Es war ein Paukenschlag.

Als China und 14 asiatische Staaten im November erklärten, die größte Freihandelszone der Welt zu schaffen, kam das für viele Beobachter nicht nur überraschend. Es passte auch so gar nicht in ihr von der Corona-Pandemie geplagtes Weltbild.

In Europa tobt seit dem Herbst die zweite Welle, die Infektions- und Todeszahlen sind höher als in der ersten. Zum Jahresende gingen mehrere Länder erneut in einen harten Lockdown – obwohl man das um jeden Preis vermeiden wollte. In vielen Ländern Asiens ist Corona jedoch Vergangenheit. Zwar trafen sich die Unterzeichner des Abkommens nur online. Aber mitten in die größte Krise des 21. Jahrhunderts sendeten sie die gut gelaunte Botschaft: Wir treiben Handel – und zwar mehr als je zuvor!

Ein geopolitischer Sieg

Die Unterzeichnung des Abkommens, das den Namen RCEP (Regional Comprehensive Economic Partnership) trägt, war besonders für China ein geopolitischer Sieg. Die USA hatten unter Barack Obama versucht, das asiatische Land mit dem Handelsabkommen TPP (Trans-Pacific Partnership) zu isolieren. Doch Donald Trump stieg aus dem Abkommen aus – nur drei Tage nach seinem Amtsantritt. RCEP war für die Volksrepublik also ein später Triumph über die USA, ihren größten geopolitischen Rivalen.

Doch RCEP ist nicht Pekings einziger Triumph. Chinas Wirtschaft hat sich auf erstaunliche Weise von der Pandemie erholt. Bereits im zweiten Quartal wuchs sie um 3,2 Prozent im Vergleich zum Vorjahresquartal. Im ersten Quartal war sie – im Vergleich zum Vorjahreszeitraum – noch um 6,8 Prozent eingebrochen. Der Positivtrend setzte sich im dritten Quartal fort: Die chinesische Wirtschaft wuchs um 4,9 Prozent gegenüber dem Vorjahresquartal.

Nach einer Prognose des Internationalen Währungsfonds (IWF) ist China damit dieses Jahr die einzige führende Volkswirtschaft, deren Bruttoinlandsprodukt (BIP) wächst. Die Sonderorganisation der Vereinten Nationen (UN) schätzt das chinesische Wirtschaftswachstum bis Jahresende auf 1,9 Prozent. Zum Jahresende haben sich China und die EU zudem grundsätzlich auf ein Investitionsabkommen geeinigt. Nur wenige Wochen vor Amtsantritt des neuen US-Präsidenten Joe Biden ist auch das ein geopolitischer Sieg für Peking.

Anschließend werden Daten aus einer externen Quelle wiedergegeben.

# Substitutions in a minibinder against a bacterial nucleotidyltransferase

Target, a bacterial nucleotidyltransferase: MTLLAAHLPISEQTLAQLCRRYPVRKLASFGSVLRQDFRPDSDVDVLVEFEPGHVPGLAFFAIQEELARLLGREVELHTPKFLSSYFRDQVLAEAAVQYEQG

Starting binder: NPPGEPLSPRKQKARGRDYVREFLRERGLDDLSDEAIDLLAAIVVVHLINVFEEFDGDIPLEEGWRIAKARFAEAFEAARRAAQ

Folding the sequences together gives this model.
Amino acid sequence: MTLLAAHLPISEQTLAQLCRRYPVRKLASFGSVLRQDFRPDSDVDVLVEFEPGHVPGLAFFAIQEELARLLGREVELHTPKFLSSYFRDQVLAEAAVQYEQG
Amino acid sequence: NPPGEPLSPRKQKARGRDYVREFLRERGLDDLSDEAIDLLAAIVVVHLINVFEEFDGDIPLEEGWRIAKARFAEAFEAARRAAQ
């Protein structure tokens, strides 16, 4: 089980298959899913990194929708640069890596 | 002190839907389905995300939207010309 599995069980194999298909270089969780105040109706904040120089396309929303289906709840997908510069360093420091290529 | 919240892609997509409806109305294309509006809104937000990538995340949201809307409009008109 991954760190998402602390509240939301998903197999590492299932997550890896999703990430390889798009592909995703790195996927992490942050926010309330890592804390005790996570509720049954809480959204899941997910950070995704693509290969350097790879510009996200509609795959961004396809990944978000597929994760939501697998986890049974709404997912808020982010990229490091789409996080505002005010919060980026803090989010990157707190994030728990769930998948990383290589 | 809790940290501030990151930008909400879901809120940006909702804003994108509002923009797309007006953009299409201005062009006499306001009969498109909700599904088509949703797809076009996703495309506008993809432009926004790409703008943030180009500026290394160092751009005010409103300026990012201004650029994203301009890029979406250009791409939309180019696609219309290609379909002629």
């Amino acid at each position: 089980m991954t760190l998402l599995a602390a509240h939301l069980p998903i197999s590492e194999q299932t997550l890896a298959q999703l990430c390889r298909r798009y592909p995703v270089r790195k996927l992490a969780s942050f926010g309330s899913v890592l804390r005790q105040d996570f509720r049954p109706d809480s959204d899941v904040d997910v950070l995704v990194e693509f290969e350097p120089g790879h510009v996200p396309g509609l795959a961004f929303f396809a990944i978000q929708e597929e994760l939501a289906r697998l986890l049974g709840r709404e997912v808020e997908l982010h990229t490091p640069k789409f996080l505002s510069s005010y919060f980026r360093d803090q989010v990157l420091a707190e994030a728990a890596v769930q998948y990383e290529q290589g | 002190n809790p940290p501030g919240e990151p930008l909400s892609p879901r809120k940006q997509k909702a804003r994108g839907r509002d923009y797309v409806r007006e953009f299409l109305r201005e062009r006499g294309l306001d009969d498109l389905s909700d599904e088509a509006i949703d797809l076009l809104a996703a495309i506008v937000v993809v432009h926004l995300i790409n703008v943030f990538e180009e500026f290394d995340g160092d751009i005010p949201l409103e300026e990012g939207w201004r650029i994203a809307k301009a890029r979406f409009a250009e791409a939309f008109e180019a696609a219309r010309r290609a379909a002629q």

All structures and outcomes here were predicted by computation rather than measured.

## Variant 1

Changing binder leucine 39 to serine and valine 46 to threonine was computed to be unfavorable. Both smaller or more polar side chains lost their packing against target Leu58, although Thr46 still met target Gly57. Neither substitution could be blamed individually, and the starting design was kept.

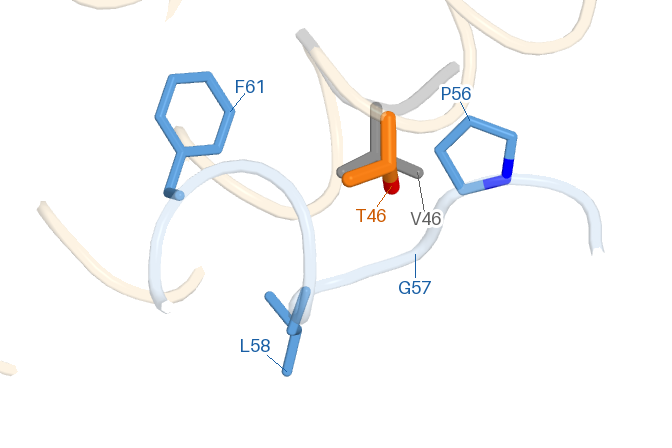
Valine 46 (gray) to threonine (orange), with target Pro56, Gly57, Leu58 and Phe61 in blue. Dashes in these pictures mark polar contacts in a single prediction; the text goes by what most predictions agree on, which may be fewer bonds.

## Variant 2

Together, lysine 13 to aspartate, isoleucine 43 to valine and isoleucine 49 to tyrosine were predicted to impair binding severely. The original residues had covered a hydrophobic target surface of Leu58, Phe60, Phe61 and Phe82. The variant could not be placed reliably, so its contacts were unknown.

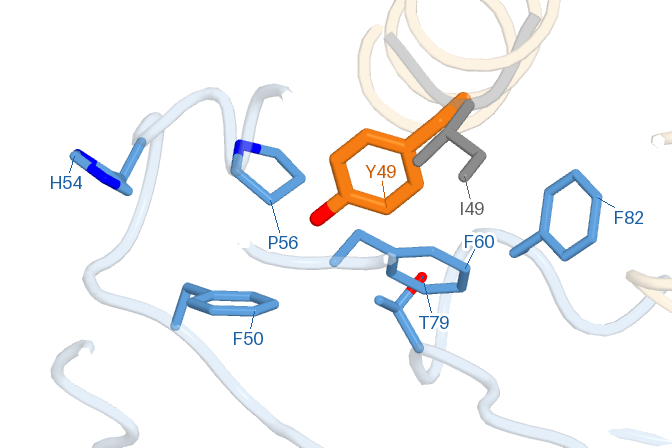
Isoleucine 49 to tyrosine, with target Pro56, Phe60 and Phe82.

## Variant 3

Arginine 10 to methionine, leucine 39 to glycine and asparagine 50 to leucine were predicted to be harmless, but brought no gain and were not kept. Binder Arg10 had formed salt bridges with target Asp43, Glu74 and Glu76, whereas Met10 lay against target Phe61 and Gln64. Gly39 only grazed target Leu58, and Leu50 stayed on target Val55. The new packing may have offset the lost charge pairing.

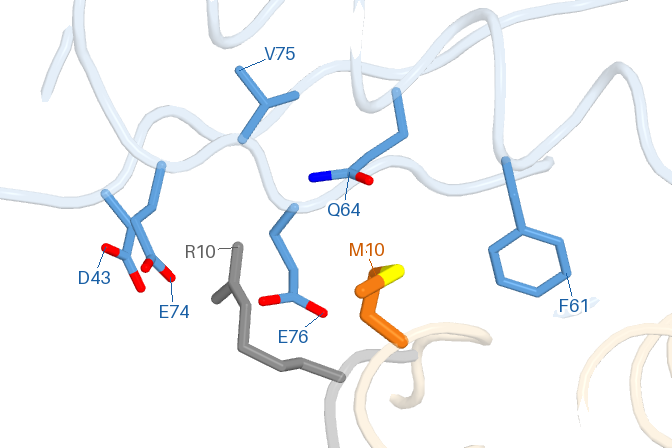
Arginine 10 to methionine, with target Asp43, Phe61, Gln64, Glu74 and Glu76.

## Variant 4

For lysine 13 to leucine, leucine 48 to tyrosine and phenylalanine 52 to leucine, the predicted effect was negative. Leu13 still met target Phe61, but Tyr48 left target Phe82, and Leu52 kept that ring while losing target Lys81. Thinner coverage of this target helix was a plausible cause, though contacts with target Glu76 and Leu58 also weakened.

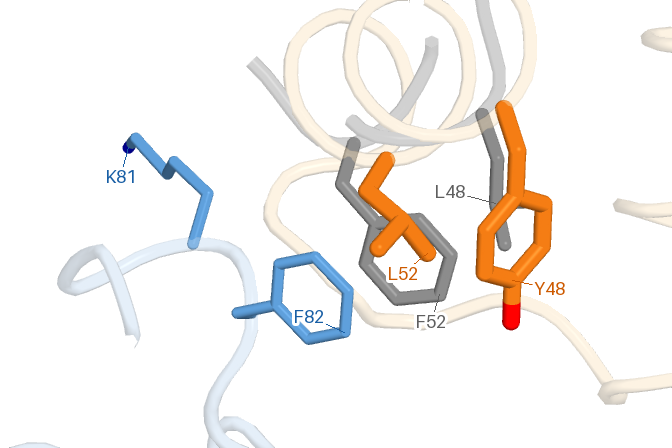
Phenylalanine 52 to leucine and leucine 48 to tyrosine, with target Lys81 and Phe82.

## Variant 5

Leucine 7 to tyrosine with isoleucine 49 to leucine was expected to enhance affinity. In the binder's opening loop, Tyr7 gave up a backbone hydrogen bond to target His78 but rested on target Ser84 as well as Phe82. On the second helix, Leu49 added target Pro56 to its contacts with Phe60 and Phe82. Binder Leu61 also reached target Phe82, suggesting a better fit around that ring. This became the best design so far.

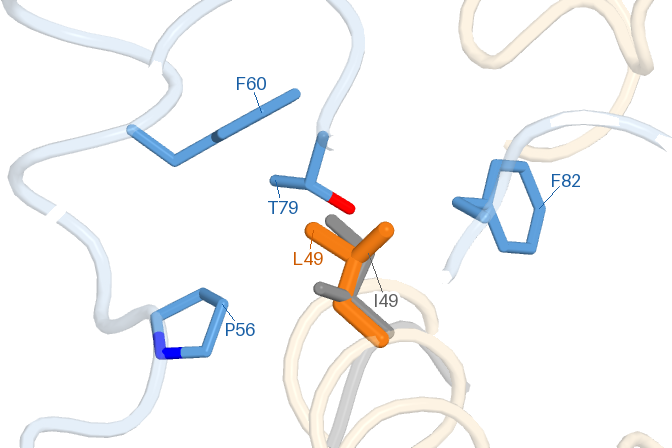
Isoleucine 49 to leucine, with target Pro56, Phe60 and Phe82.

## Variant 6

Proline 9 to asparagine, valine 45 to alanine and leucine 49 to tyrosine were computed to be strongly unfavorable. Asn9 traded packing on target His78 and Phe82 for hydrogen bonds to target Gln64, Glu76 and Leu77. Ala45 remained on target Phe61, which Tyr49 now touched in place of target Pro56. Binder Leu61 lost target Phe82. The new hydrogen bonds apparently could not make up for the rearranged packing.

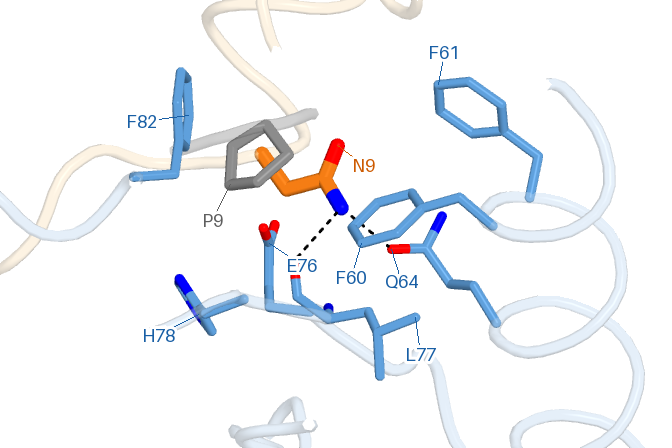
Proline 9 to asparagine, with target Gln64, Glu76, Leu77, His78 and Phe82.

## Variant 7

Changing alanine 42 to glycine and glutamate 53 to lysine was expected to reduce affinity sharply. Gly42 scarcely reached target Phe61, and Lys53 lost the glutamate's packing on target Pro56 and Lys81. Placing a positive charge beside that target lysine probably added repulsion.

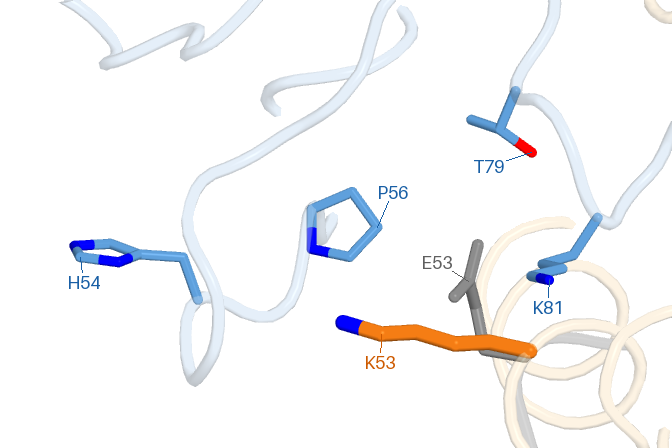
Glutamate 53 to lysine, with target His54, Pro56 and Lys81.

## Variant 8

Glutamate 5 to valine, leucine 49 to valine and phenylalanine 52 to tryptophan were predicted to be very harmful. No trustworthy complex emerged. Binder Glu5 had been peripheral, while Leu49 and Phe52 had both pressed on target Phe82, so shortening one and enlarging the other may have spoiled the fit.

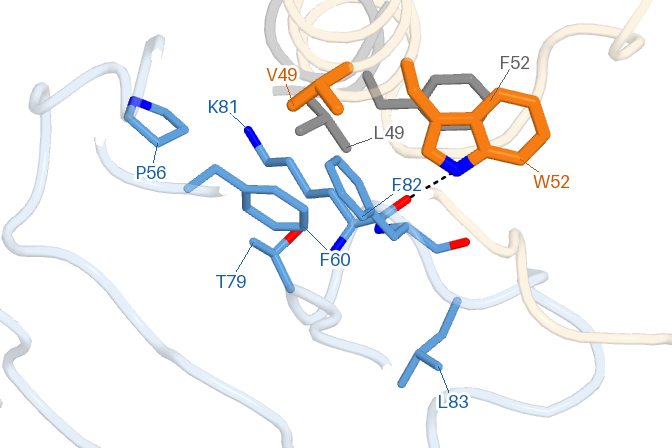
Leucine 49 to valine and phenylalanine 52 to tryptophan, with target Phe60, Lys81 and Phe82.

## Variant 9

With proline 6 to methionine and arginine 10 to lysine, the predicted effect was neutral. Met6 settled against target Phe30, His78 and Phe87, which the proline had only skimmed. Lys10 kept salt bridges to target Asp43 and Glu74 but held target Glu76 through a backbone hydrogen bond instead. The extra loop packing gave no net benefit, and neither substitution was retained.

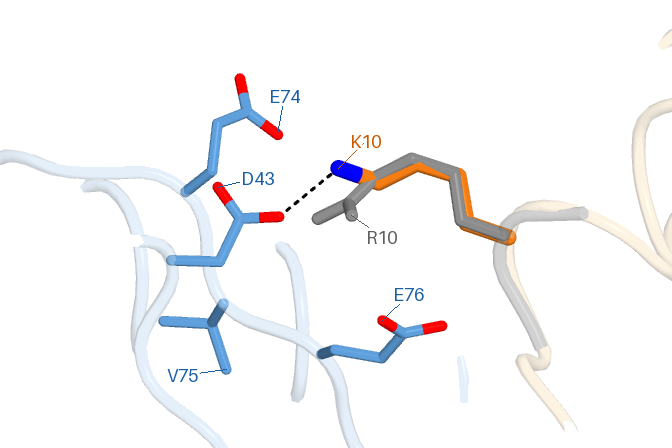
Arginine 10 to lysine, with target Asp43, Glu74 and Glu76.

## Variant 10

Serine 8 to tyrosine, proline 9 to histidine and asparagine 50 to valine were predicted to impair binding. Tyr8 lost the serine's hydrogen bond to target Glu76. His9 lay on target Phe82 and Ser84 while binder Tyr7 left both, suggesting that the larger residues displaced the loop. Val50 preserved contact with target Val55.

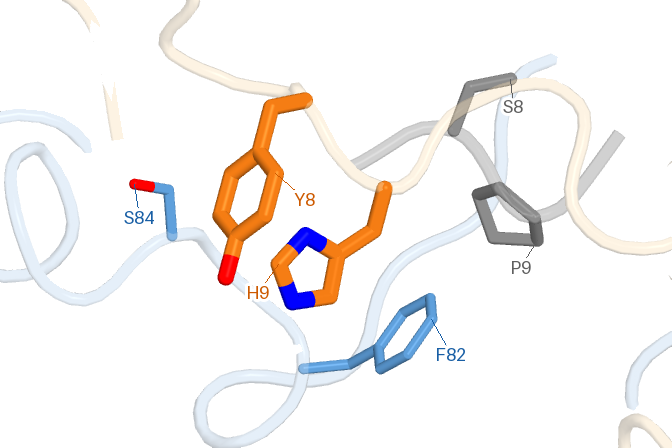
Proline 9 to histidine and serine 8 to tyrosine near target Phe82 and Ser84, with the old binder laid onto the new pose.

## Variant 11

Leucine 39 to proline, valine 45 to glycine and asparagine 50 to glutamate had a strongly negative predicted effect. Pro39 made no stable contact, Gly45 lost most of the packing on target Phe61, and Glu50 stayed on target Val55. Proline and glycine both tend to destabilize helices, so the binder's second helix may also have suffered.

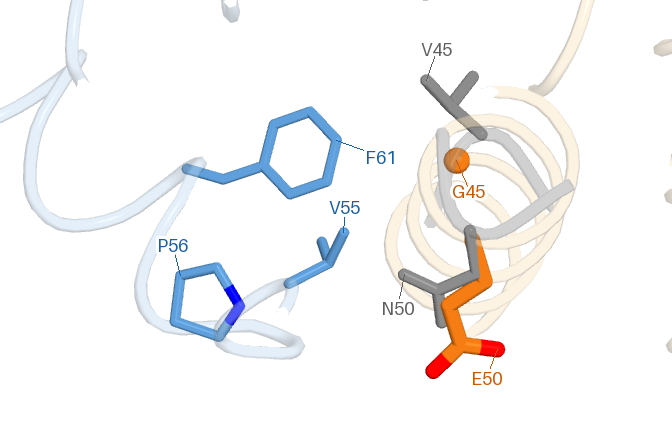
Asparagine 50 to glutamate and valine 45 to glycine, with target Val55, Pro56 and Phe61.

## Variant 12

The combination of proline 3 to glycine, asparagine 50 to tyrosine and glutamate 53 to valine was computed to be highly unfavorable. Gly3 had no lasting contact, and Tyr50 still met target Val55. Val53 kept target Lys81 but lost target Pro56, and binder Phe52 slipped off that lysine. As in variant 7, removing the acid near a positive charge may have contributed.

Die Ironie: China, das Land, in dem die Pandemie ausgebrochen ist, kommt so gut aus der Krise wie kaum ein anderes.

Die neue letzte Supermacht?

Chinas v-förmige wirtschaftliche Erholung befeuert eine der großen Debatten des 21. Jahrhunderts: die Frage, wie sich die Pandemie auf das Verhältnis zwischen den USA, der nach dem Fall des Eisernen Vorhangs einzig verbliebenen Supermacht, und China, der aufstrebenden Supermacht, auswirkt. Die Pandemie ist der Beginn einer neuen Weltordnung mit China als Mittelpunkt, behaupten die einen. Die USA sind zwar nicht mehr die unangefochtene Supermacht, werden aber, insbesondere nach der Wahl von Joe Biden, wieder zu alter Führungsstärke zurückfinden, argumentieren die anderen.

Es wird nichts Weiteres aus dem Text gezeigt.